龐斯年回到彆墅,煩躁地扯下領帶扔到沙發上。
這幾天,他已經讓秦嵐的爸媽,陳雯雯,還有兒子,都分彆聯絡過她。
無一例外,電話號碼是空號,微信全部被拉黑。
他想聯絡秦嵐的朋友,卻發現這三年來,秦嵐都圍繞著他們父子打轉,根本就冇有自己個人的交際圈。

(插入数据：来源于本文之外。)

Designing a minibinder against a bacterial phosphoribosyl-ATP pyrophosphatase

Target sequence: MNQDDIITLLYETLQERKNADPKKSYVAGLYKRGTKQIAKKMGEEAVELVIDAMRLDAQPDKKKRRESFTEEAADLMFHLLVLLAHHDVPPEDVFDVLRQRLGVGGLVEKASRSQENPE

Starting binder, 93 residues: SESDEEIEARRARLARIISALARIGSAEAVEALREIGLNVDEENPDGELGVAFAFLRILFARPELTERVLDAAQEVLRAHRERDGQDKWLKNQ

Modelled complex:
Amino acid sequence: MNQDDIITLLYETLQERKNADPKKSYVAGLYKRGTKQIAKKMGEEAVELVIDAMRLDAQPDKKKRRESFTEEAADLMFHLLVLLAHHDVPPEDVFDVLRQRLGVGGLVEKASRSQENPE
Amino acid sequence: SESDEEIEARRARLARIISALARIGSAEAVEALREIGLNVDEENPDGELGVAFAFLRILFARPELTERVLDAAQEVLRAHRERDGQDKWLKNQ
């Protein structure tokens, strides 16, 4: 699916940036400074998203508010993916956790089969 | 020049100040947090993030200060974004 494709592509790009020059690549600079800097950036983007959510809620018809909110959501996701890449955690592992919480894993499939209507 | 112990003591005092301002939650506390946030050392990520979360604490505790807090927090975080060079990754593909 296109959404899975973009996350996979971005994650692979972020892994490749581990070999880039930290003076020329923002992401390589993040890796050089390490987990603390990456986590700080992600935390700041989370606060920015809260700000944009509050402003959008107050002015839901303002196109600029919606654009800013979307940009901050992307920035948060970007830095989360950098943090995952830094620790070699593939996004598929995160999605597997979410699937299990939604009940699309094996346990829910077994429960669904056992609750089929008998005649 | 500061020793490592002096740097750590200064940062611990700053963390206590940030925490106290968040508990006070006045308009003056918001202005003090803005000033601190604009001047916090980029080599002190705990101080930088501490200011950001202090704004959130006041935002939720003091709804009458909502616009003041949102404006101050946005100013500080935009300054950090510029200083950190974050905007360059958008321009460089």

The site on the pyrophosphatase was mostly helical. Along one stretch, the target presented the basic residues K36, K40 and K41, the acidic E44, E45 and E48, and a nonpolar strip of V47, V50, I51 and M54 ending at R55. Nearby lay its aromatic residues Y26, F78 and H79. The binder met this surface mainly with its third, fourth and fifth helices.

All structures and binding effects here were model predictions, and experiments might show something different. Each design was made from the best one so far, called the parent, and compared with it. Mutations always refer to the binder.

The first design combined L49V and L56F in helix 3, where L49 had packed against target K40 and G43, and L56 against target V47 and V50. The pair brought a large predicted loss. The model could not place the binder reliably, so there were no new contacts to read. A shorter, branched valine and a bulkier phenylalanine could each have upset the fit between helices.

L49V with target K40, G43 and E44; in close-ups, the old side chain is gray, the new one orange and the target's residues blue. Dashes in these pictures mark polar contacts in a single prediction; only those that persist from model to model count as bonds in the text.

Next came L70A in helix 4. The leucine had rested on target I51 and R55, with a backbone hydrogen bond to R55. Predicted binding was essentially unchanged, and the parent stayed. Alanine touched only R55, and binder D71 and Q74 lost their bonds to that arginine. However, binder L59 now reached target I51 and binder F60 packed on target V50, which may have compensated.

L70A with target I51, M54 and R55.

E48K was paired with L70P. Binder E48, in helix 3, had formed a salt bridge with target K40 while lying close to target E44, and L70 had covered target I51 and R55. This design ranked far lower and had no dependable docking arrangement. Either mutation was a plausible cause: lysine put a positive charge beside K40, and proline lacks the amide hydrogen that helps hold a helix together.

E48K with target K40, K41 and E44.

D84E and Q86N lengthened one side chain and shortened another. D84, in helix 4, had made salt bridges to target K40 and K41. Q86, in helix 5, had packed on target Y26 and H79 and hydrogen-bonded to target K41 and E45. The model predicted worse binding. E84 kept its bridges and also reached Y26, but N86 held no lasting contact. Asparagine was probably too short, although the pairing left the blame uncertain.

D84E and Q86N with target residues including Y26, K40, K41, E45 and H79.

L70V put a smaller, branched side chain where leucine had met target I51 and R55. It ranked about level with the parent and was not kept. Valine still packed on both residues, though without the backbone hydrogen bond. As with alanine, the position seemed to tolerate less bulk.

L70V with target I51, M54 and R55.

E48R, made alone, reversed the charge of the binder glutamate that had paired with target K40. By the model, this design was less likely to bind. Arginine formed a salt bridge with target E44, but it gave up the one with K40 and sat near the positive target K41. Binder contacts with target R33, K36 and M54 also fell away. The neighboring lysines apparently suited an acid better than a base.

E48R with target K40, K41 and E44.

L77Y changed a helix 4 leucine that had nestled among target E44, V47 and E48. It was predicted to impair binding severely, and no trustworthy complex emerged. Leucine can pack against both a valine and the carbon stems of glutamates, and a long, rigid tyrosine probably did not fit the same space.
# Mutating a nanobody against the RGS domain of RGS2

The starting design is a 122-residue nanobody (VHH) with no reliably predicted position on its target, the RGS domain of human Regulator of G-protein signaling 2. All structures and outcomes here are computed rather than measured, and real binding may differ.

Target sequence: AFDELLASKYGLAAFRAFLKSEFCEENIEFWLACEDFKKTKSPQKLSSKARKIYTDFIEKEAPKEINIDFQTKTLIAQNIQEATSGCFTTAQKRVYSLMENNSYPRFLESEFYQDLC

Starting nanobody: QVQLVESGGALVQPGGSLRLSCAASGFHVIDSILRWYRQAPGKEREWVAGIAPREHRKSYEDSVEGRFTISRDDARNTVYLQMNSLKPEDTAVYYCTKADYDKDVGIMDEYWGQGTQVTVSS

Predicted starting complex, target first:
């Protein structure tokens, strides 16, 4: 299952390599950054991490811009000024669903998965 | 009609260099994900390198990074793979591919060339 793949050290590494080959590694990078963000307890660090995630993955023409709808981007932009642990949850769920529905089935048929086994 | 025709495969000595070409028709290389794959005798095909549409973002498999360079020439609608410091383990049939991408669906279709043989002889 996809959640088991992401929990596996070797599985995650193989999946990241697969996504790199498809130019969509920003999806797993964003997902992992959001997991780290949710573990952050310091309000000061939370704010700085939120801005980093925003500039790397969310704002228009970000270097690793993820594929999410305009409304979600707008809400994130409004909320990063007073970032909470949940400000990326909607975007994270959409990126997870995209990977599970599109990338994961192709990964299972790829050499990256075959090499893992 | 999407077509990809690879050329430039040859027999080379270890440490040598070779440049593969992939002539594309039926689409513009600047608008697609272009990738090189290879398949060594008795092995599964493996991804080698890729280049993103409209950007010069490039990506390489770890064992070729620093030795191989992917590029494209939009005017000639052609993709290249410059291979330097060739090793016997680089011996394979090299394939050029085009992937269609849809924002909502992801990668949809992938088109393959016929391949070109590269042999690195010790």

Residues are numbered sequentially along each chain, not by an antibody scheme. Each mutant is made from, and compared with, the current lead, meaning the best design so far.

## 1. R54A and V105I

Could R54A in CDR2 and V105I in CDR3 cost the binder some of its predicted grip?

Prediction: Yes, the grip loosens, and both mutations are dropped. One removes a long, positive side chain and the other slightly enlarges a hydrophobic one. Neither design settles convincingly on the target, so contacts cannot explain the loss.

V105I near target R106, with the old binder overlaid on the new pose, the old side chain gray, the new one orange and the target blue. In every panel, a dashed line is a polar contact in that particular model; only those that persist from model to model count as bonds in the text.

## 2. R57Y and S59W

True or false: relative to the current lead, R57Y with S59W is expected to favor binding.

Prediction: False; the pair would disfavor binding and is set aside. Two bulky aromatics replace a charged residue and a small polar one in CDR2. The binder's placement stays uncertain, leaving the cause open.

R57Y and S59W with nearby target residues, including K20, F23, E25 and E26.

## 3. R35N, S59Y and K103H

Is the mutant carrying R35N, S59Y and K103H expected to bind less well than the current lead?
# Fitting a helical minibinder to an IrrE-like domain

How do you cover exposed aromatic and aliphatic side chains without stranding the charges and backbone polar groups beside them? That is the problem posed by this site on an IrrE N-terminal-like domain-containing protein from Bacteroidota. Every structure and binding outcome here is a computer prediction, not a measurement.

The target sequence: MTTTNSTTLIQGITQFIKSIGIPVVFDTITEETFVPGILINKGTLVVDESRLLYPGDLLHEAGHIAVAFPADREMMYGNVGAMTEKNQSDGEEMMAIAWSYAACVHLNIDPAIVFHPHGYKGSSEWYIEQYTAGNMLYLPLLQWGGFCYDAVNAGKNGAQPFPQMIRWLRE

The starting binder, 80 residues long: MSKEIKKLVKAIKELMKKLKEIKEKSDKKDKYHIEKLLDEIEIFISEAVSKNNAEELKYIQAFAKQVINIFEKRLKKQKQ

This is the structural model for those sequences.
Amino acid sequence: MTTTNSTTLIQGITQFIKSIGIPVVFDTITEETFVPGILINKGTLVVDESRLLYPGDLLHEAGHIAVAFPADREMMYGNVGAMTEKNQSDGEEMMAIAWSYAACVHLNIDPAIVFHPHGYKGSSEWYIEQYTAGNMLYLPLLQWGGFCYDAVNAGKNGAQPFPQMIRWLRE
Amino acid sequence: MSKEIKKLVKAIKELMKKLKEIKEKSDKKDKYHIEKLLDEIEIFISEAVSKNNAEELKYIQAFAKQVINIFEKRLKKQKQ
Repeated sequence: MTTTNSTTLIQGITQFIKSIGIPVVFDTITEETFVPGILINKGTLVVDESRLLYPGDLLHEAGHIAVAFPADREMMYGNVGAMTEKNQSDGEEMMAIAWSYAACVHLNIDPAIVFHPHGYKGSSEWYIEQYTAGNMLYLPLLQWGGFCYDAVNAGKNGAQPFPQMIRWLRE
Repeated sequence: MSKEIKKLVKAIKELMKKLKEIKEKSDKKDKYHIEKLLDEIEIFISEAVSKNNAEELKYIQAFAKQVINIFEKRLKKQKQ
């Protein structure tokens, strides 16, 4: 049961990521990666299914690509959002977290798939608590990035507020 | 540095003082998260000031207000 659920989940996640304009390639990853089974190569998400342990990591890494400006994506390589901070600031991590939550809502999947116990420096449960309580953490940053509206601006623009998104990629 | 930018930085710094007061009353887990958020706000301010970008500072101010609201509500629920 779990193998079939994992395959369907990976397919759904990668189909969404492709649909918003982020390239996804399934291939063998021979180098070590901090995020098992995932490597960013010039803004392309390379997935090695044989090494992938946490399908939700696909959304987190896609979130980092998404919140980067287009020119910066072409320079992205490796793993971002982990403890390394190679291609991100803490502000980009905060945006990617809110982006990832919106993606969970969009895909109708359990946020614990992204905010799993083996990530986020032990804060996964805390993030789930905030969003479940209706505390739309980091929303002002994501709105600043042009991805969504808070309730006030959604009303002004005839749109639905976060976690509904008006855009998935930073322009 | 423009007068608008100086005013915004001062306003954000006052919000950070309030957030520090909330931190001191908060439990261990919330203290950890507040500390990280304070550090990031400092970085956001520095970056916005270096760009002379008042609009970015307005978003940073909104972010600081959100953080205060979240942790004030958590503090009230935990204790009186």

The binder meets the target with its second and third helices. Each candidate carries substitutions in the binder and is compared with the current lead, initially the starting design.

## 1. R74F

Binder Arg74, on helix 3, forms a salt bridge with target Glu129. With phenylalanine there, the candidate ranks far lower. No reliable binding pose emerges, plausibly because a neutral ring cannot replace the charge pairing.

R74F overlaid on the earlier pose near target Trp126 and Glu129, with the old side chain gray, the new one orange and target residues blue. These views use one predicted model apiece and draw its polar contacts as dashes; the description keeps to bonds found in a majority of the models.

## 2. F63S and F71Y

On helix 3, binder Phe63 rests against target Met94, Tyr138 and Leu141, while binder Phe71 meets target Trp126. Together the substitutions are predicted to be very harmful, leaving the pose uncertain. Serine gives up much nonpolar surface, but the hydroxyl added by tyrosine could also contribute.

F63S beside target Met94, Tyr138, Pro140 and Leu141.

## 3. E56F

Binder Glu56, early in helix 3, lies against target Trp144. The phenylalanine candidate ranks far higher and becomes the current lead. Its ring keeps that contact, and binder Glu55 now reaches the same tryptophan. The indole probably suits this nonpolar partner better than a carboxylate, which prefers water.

他讓人查,也隻查到秦嵐買了去往北城的高鐵,之後再無蹤跡。
可是以前秦嵐去北城讀書之後那十年的過往,他一無所知,秦家人也一樣。
現在想查,卻不是短時間內就能有結果的事。
他這才發現,自己以前對秦嵐有多麼漠不關心。
“秦嵐,你到底去哪兒了?”
“你彆跟我賭氣了,我不該逼你捐肝,可你也要回來給我彌補的機會啊……”
他喃喃著,可無人回答。
他的目光不自覺落到茶幾上。
那瓶鮮切花,因為長時間無人更換,早已枯萎。
他恍然想起,秦嵐其實是一個很有生活情調和家庭責任感的人。
以前陳雯雯還是他妻子的時候,天天隻知道逛街購物,要麼就是約富太太們各種玩樂,兒子都扔給保姆帶。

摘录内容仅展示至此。